By publishing this dataset freely, Mandiant effectively removes the computational and financial barrier to cracking NTLMv1 hashes. If an attacker or defender captures a Net-NTLMv1 hash, they can look it up in the rainbow table rather than brute-force it — and recover the corresponding password often within about 12 hours using consumer hardware costing a few hundred dollars.
This dramatically lowers the effort required to break weak NTLMv1 passwords, and that is the point.
The Threat: How Attackers Can Abuse This
Before these tables were released, attackers faced one of two slow and expensive paths to crack NTLMv1 hashes:
- Upload the hash to an external cracking service — which involves legal and operational hurdles.
- Use costly custom hardware to brute-force the hash.
Now, with the rainbow tables available and indexed, those hurdles largely disappear. This has several direct security implications:
- Credential theft becomes easier — If an attacker obtains a Net-NTLMv1 hash (for example, by coercing a machine to authenticate or intercepting network traffic), they can convert it to a password quickly.
- Privilege escalation becomes more realistic — With credentials in hand, attackers can impersonate accounts, including domain controllers or other privileged identities.
- Lateral movement and deeper compromise in Active Directory environments become simpler — Once you control a privileged account, you can move around and take further actions inside a network.
One common attack chain involves authentication coercion techniques (like PetitPotam or DFSCoerce), which force a Domain Controller or other high-value host to authenticate using NTLMv1. An attacker captures that hash, then cracks it using the rainbow tables and uses the recovered password to escalate their access.
This makes legacy NTLMv1 not just theoretically insecure, but practically exploitable in real-world attack scenarios.
Mandiant’s Intent: Shock to Action
In its blog post, Mandiant makes its position clear: it wants organizations to stop dragging their feet. The tables were published so defenders can prove to their leadership and stakeholders just how simple it is to crack NTLMv1.
Mandiant emphasizes that these rainbow tables are intended to be used by security teams and researchers to audit systems and demonstrate risk. But the reality is that the same techniques can also be used by attackers — which is exactly the point: the vulnerability is real, and continuing to leave NTLMv1 enabled is a business risk.
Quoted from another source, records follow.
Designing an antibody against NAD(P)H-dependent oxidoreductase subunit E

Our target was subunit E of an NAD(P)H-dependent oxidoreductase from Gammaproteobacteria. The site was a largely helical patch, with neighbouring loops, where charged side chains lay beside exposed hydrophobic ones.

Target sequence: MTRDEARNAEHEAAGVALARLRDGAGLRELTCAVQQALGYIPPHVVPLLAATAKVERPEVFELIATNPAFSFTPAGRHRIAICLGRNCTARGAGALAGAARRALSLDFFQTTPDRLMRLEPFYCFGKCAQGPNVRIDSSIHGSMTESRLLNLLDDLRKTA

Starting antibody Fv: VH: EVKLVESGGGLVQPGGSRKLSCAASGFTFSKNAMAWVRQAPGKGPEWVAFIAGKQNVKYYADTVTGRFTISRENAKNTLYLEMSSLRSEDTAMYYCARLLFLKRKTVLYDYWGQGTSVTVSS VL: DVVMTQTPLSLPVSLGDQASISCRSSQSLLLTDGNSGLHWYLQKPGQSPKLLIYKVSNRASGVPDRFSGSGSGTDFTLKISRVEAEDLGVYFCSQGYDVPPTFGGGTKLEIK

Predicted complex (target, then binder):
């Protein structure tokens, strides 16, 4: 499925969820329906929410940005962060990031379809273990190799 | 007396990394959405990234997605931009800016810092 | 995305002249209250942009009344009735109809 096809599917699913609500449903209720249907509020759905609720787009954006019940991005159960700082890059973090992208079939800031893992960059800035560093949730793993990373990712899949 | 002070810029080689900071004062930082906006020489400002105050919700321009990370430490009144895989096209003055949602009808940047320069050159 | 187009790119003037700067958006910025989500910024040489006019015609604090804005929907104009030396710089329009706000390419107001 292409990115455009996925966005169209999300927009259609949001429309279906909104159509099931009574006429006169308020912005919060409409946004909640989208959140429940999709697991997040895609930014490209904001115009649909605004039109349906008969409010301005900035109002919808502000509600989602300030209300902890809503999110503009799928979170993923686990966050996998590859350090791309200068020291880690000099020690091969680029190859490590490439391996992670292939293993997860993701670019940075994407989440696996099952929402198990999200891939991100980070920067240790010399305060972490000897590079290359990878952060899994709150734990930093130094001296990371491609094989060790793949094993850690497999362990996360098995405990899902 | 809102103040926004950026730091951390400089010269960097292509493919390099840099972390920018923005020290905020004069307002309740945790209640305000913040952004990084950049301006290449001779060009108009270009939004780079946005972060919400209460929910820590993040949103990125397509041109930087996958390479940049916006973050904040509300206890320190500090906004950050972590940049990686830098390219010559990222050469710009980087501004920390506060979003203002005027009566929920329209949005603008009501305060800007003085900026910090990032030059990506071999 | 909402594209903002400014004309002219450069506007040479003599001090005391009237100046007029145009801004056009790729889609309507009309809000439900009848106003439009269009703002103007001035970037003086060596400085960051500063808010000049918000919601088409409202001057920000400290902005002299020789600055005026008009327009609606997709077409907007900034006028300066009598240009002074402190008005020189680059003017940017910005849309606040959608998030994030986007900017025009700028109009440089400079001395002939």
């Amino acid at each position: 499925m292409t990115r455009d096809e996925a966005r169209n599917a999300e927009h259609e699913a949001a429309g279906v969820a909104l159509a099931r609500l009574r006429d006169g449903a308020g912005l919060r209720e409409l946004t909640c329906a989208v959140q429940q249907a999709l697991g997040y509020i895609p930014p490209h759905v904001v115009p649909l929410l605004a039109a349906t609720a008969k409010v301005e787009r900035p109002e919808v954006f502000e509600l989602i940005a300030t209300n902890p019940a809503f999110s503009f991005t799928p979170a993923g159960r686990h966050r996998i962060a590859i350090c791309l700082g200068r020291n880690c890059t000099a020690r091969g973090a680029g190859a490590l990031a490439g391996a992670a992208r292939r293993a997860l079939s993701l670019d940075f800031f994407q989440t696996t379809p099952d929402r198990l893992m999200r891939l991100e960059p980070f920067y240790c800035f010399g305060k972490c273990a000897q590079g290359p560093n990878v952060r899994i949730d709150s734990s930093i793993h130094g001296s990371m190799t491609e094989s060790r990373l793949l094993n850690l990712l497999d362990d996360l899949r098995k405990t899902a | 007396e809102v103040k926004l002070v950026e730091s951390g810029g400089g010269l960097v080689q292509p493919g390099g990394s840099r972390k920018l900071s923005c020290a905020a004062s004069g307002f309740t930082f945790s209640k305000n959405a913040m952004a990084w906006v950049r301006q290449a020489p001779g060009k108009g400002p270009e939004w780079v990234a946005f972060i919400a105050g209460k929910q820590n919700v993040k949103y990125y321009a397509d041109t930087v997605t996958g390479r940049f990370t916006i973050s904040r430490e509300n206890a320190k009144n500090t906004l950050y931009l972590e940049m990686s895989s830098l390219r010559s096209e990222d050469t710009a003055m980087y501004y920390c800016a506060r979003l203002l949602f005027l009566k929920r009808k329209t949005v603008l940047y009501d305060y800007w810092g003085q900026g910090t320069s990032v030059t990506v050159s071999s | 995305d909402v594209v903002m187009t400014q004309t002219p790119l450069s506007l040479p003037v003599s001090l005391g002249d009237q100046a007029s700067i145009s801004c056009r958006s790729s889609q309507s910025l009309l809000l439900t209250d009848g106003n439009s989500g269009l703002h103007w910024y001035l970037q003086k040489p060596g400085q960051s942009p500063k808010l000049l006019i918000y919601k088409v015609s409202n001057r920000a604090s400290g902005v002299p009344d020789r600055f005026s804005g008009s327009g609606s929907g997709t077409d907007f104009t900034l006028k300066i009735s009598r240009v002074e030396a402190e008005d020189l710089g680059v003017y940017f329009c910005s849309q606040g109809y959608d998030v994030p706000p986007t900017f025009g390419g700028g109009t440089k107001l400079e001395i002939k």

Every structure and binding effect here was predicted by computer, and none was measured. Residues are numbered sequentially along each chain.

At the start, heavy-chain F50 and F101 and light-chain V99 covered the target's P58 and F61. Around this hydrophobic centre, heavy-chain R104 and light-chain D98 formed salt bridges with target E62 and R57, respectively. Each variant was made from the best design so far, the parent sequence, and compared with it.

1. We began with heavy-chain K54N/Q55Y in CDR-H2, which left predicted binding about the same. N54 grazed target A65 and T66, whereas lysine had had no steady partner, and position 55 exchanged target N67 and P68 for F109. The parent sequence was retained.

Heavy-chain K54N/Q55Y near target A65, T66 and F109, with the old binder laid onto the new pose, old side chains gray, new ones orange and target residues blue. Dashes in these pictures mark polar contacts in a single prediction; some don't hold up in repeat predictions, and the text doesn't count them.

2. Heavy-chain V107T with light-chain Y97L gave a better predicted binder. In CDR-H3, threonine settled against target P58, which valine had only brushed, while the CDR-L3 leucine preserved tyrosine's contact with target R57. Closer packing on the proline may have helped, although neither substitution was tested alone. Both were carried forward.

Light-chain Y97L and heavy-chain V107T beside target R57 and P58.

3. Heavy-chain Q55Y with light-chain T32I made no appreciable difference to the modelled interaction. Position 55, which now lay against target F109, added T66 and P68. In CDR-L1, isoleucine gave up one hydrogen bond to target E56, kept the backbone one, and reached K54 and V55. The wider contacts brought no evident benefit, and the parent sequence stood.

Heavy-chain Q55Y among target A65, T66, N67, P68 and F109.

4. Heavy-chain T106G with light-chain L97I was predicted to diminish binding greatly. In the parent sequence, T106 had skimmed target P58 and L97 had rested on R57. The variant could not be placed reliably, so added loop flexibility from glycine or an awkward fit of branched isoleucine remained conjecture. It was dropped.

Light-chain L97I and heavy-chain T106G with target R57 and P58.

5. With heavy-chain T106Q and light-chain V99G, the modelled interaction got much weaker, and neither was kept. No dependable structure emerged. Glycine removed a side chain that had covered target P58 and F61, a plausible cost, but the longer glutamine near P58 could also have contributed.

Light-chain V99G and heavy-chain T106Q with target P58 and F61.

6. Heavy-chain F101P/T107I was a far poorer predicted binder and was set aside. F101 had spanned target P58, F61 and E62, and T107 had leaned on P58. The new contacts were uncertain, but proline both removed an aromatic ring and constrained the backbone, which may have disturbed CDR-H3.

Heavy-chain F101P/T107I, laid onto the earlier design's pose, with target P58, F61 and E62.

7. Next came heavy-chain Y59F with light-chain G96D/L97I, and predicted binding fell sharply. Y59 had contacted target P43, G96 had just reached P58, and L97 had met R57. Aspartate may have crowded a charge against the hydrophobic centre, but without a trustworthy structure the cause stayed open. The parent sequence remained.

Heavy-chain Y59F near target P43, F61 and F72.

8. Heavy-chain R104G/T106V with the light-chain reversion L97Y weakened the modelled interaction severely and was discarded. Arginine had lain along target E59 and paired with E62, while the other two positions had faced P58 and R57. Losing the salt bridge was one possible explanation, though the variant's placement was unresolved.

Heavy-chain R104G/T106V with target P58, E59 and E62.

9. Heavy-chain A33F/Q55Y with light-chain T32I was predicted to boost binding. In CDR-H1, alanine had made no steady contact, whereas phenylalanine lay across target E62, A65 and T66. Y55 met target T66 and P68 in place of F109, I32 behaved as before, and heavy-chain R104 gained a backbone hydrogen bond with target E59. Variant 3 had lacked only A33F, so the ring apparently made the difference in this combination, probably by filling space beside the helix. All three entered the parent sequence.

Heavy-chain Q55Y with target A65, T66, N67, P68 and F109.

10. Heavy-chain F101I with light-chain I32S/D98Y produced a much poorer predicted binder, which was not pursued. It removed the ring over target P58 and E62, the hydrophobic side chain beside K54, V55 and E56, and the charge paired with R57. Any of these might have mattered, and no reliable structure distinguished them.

What Organizations Should Do Now
If you manage Windows systems — especially in an Active Directory environment — Mandiant strongly recommends several urgent steps:
1. Disable Net-NTLMv1 Everywhere You Can
Use Windows Group Policy or local security policy settings to disable NTLMv1 authentication. For example, setting “Network security: LAN Manager authentication level” to Send NTLMv2 response only helps ensure stronger protocols are used.
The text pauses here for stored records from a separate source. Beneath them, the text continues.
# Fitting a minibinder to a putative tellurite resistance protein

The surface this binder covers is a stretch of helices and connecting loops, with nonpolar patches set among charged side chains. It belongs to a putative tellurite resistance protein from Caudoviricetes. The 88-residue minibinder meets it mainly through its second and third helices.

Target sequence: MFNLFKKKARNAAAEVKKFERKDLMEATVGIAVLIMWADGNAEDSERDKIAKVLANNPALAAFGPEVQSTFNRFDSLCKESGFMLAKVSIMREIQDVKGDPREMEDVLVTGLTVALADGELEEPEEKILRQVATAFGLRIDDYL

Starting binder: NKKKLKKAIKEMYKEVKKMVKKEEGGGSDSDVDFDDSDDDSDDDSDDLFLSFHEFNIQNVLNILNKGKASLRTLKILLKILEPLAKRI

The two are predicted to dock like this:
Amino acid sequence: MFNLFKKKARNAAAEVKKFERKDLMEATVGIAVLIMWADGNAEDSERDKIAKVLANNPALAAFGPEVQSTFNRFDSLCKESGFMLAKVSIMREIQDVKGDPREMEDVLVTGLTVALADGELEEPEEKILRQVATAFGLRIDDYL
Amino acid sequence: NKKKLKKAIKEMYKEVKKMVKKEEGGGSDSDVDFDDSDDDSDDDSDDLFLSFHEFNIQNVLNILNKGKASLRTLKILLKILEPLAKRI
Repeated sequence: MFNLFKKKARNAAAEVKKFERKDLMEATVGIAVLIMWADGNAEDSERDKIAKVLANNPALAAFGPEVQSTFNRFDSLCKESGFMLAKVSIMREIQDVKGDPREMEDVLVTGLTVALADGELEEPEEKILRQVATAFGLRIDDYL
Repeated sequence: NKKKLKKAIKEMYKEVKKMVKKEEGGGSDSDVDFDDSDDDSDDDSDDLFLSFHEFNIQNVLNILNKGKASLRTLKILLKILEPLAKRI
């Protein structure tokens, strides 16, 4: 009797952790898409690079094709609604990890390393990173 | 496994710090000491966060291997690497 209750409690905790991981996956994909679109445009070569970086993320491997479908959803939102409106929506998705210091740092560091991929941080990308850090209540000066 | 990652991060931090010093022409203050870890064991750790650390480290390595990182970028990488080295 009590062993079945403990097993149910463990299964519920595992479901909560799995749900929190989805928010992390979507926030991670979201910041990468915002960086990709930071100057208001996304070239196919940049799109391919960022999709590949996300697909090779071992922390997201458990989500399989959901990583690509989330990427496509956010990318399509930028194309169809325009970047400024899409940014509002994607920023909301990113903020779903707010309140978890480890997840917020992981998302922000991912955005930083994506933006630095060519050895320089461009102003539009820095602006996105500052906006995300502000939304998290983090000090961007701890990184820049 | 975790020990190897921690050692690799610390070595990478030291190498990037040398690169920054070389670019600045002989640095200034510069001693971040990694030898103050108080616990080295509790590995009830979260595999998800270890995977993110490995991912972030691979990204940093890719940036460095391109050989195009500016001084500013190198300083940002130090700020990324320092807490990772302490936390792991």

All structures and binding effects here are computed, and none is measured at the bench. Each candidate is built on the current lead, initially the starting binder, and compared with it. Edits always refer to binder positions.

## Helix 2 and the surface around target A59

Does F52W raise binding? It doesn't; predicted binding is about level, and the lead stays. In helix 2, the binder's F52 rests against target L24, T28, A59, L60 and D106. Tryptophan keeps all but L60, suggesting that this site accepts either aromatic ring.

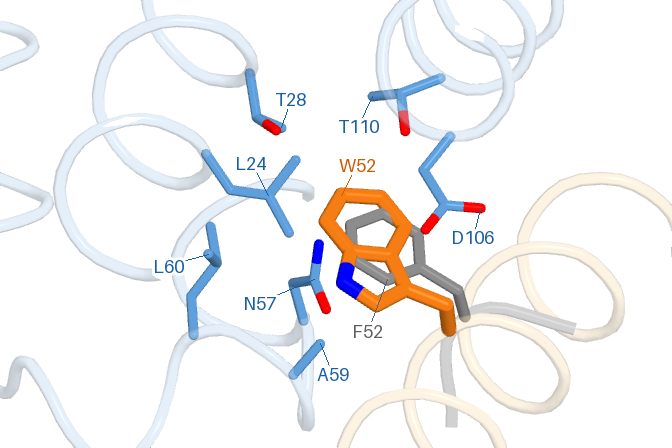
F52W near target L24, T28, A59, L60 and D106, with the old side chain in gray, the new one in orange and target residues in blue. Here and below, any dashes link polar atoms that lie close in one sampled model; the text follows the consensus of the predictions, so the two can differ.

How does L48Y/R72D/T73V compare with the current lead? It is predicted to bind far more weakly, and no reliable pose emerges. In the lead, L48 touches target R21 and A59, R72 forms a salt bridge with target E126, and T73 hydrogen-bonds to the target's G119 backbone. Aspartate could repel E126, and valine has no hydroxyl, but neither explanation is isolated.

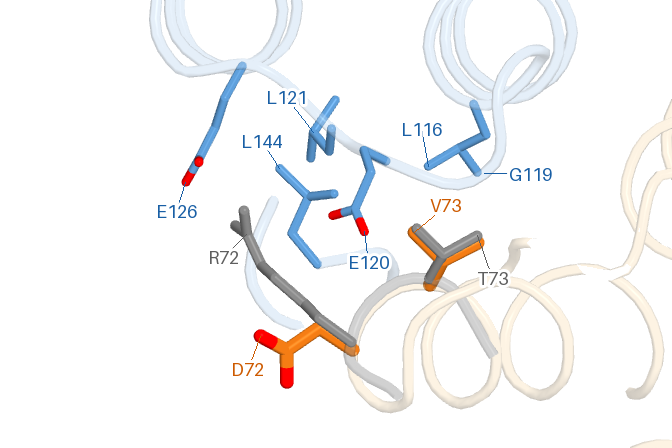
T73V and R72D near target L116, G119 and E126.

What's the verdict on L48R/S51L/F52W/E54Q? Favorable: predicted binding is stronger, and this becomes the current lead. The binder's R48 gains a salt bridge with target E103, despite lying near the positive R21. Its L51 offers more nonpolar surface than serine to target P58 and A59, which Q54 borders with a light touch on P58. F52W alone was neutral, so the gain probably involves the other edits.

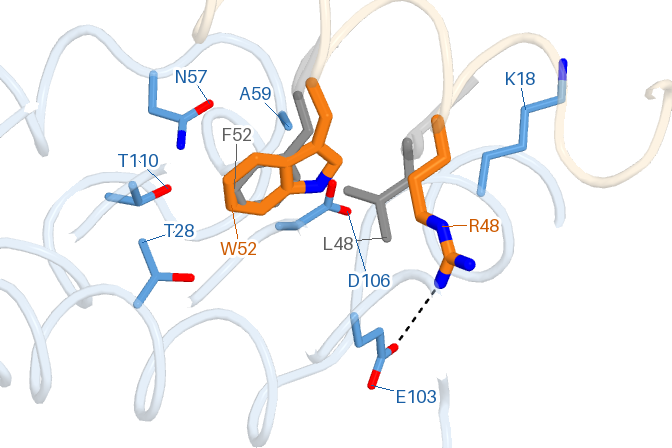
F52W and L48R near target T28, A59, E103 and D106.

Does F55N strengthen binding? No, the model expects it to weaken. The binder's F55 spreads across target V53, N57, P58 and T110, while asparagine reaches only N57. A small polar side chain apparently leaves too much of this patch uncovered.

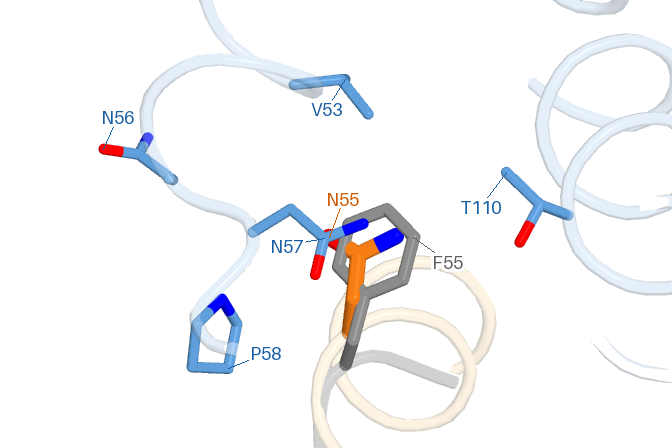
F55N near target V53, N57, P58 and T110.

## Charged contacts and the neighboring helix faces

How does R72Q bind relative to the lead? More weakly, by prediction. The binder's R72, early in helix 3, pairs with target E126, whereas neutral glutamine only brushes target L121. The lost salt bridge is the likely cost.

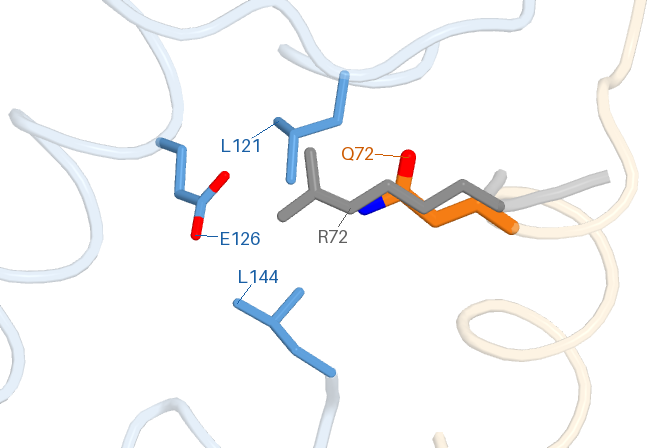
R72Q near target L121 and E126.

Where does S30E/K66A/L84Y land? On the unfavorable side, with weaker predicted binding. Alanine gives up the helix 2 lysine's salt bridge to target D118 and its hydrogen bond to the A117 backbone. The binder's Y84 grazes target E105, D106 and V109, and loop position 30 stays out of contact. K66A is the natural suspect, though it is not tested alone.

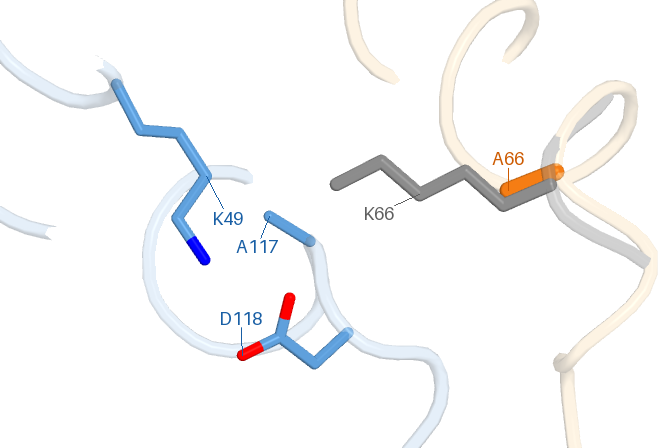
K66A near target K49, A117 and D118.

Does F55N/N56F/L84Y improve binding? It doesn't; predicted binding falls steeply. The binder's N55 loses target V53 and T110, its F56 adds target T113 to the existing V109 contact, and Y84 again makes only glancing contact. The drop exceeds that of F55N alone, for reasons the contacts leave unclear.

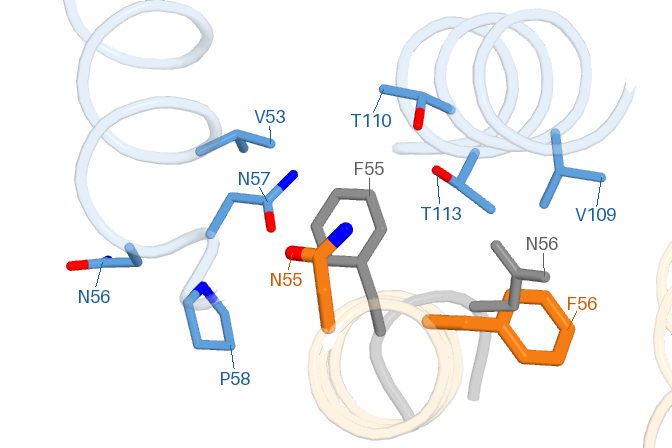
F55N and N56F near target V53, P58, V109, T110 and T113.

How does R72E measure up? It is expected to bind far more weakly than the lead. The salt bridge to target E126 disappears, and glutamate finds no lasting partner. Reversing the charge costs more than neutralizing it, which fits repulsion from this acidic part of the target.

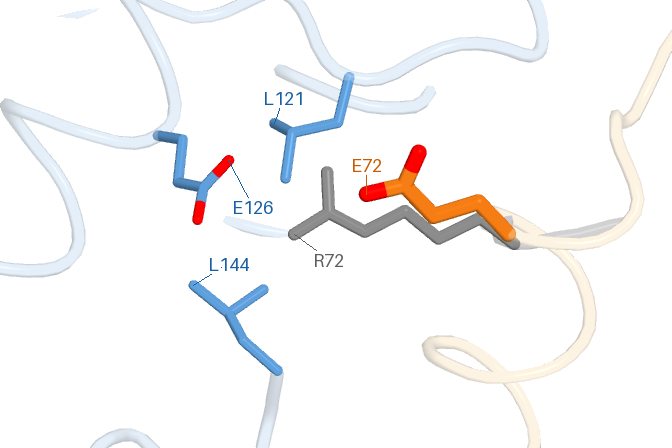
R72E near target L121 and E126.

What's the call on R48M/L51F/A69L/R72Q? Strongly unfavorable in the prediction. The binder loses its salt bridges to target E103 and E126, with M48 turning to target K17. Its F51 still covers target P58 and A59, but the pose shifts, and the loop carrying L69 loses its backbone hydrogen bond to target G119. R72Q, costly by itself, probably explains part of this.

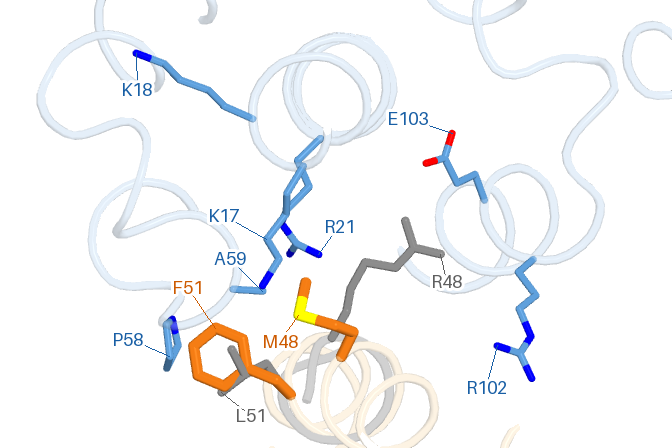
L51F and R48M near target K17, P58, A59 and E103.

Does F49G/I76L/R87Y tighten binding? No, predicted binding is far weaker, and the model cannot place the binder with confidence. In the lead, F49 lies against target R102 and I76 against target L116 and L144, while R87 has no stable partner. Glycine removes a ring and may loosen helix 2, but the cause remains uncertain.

2. Monitor Usage of NTLMv1
Check authentication logs for NTLMv1 authentication attempts. On Windows, specific event IDs and flags can tell you when NTLMv1 or legacy LM authentication is occurring.
3. Migrate to Modern Protocols
Where possible, replace NTLMv1 with NTLMv2 or Kerberos, and work with application owners to update or replace legacy systems that insist on old protocols.
4. Educate Teams and Leadership
Make sure developers, sysadmins, and executives understand why legacy protocols matter and the real threats they create.
The Broader Message
Mandiant’s release isn’t about introducing a new vulnerability — it’s about making a long-known weakness impossible to ignore. By publicizing just how easy it is to crack NTLMv1 with freely available rainbow tables, Mandiant aims to accelerate protocol deprecation once and for all.
This episode highlights a broader truth in cybersecurity: legacy systems and protocols often persist long after they should have been retired, not because they’re secure, but because operational inertia and cost make change difficult. Now, with this dataset in the wild, that inertia will be harder to justify.